L'arrêt du fonctionnement ovarien :

Si la périménopause peut emprunter le «masque» d'une ménopause avec une interruption des règles pendant plusieurs mois, voire de huit à dix, la ménopause, elle, se traduit par l'arrêt définitif du fonctionnement ovarien pendant au moins douze mois : plus de production hormonale (estrogènes et progestérone) ni d'ovulation.

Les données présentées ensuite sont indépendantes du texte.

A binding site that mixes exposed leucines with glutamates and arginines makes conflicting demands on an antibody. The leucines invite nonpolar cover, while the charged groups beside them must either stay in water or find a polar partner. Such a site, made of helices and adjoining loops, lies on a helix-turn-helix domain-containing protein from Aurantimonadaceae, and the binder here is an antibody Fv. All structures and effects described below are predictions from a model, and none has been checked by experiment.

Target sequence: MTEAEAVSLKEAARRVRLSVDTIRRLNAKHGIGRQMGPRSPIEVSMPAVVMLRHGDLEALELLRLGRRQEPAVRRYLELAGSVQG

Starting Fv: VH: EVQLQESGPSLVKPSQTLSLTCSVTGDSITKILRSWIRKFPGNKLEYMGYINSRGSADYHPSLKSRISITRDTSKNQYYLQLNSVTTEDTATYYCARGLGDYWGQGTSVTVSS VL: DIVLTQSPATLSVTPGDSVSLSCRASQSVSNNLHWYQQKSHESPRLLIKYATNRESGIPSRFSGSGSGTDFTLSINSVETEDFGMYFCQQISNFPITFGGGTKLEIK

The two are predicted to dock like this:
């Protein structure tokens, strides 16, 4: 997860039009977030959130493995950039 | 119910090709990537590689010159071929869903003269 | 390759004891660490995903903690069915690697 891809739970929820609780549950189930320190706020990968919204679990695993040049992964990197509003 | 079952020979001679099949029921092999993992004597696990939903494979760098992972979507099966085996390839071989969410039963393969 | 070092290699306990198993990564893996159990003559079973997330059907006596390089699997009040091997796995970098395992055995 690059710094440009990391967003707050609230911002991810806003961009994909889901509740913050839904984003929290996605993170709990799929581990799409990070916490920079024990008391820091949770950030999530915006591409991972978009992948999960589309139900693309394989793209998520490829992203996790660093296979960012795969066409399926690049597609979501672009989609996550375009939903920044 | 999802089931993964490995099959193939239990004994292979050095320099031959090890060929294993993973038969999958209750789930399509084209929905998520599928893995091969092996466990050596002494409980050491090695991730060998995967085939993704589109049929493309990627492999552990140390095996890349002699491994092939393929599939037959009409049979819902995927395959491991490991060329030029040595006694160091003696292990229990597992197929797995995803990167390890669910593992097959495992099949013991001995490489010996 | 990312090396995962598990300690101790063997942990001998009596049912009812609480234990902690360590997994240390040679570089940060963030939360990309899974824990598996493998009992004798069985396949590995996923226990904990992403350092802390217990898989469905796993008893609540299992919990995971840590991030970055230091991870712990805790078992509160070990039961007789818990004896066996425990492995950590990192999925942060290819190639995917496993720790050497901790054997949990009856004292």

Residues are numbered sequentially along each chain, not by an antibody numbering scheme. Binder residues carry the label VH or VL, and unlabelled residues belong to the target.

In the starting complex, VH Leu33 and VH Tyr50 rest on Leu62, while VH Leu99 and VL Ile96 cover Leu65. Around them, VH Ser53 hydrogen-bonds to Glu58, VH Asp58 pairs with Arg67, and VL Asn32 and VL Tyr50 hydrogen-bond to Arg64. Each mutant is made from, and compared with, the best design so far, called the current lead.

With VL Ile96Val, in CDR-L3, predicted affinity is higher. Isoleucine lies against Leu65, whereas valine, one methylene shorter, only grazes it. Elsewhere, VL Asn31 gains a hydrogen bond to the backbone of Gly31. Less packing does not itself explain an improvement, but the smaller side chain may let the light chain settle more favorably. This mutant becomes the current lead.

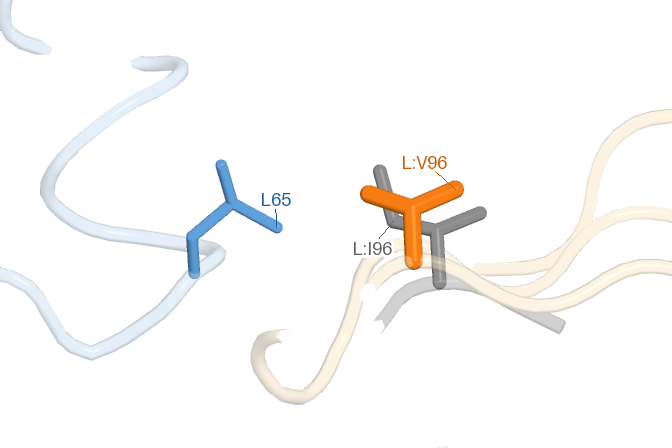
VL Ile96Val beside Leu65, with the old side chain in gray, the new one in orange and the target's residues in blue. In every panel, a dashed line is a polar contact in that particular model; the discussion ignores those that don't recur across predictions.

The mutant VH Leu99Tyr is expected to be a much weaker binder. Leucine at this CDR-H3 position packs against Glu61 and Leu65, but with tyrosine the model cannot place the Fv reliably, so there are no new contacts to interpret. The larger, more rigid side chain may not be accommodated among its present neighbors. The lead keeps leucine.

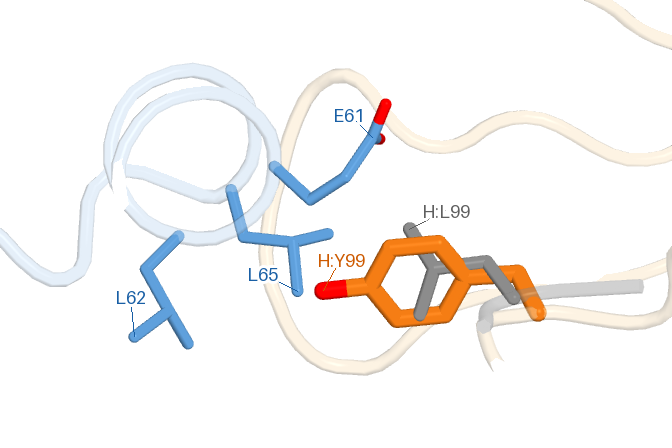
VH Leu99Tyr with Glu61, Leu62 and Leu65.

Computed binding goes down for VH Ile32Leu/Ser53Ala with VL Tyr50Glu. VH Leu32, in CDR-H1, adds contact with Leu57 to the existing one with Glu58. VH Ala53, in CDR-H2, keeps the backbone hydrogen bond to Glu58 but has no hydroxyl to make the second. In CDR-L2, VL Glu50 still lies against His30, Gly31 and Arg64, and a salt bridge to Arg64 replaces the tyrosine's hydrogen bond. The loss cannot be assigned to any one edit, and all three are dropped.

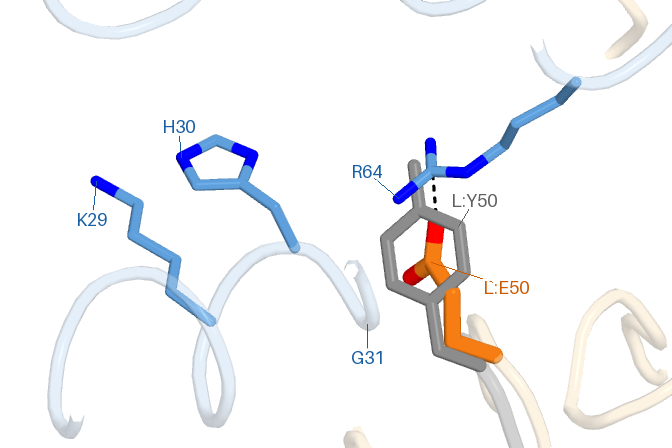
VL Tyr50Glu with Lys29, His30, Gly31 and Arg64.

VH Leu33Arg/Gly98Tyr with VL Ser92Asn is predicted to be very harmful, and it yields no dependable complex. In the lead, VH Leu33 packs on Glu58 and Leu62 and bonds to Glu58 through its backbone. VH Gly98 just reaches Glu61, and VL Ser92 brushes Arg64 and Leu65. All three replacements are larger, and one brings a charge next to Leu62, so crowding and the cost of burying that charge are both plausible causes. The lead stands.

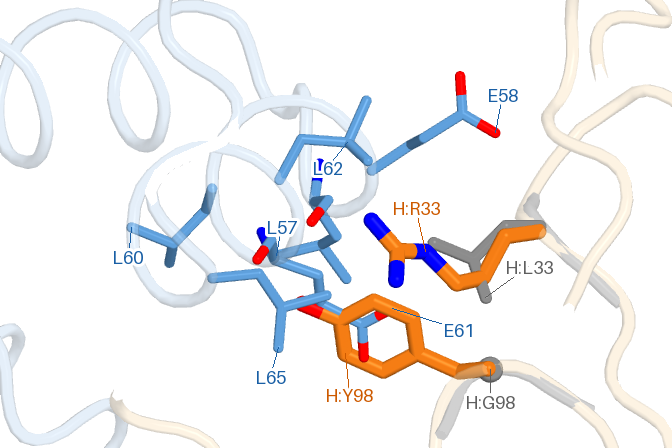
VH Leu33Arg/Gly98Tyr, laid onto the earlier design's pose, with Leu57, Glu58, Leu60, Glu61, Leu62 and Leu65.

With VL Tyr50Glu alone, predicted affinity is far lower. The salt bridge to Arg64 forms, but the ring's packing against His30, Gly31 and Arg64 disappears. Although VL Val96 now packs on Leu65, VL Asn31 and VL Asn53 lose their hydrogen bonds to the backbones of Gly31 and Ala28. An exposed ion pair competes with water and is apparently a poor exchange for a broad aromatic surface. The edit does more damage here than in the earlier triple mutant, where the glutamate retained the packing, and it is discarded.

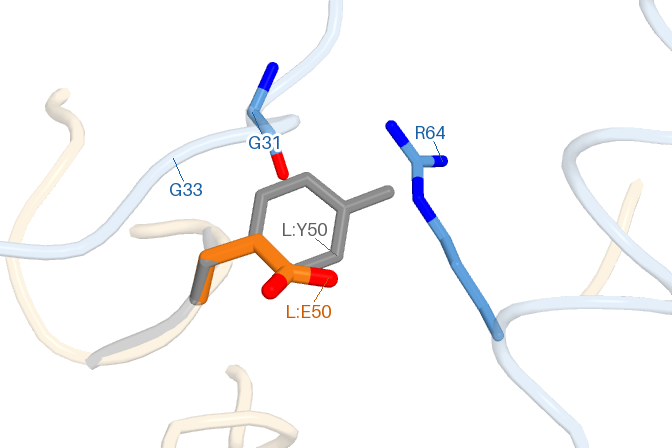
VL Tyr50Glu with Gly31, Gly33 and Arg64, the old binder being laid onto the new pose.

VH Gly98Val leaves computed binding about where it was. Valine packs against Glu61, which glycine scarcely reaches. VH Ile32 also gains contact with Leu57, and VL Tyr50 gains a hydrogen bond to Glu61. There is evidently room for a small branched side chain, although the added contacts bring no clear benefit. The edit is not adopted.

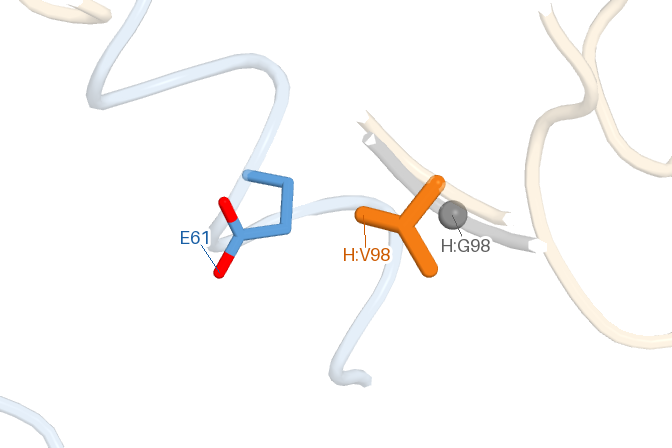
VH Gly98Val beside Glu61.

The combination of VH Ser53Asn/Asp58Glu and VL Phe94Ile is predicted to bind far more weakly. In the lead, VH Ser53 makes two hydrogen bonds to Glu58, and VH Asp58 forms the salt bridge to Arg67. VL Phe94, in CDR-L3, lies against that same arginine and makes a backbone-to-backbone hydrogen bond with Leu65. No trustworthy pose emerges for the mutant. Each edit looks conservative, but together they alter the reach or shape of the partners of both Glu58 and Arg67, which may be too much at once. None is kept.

La transformation des seins :

Malgré l'absence d'estrogènes et de progestérone (un de leurs supports hormonaux les plus importants), les seins continuent parfois à vivre, car ils restent sensibles à bien d'autres hormones : les hormones mâles (sécrétées par les surrénales), les neuro hormones (d'origine cérébrale), ou celles d'origine hypophysaire comme la prolactine, etc. La disparition des estrogènes et de la progestérone se remarquera par le calme qu'elle engendre : il est en effet assez rare d'affronter des « tempêtes mammaires » après la ménopause.
Mais que se passe-t-il à l'intérieur du sein ? Si tout est affaire de personnes, on constate pourtant une grande ten¬dance à l'augmentation du tissu graisseux au dépens de la glande elle-même (acini et canaux galactophores). Au fil du temps, ce tissu se substitue à la glande et le tissu fibreux lui-même se raréfie : les mammographies effectuées aux alentours de la cinquantaine montrent souvent un sein constitué de quelques îlots glandulaires résiduels, entourés de bandes de tissus fibreux plus ou moins effiloché ; tout le reste de la glande et du globe étant envahi par la graisse.
Ces mammographies ont l'avantage d'être très lisibles, car la graisse donne une image homogène, claire et transparente, contrairement au tissu fibreux et à la glande, qui envahit la radio de fibres blanches, denses, inextricables et souvent indéchiffrables, surtout en cas de tissu hypertrophique.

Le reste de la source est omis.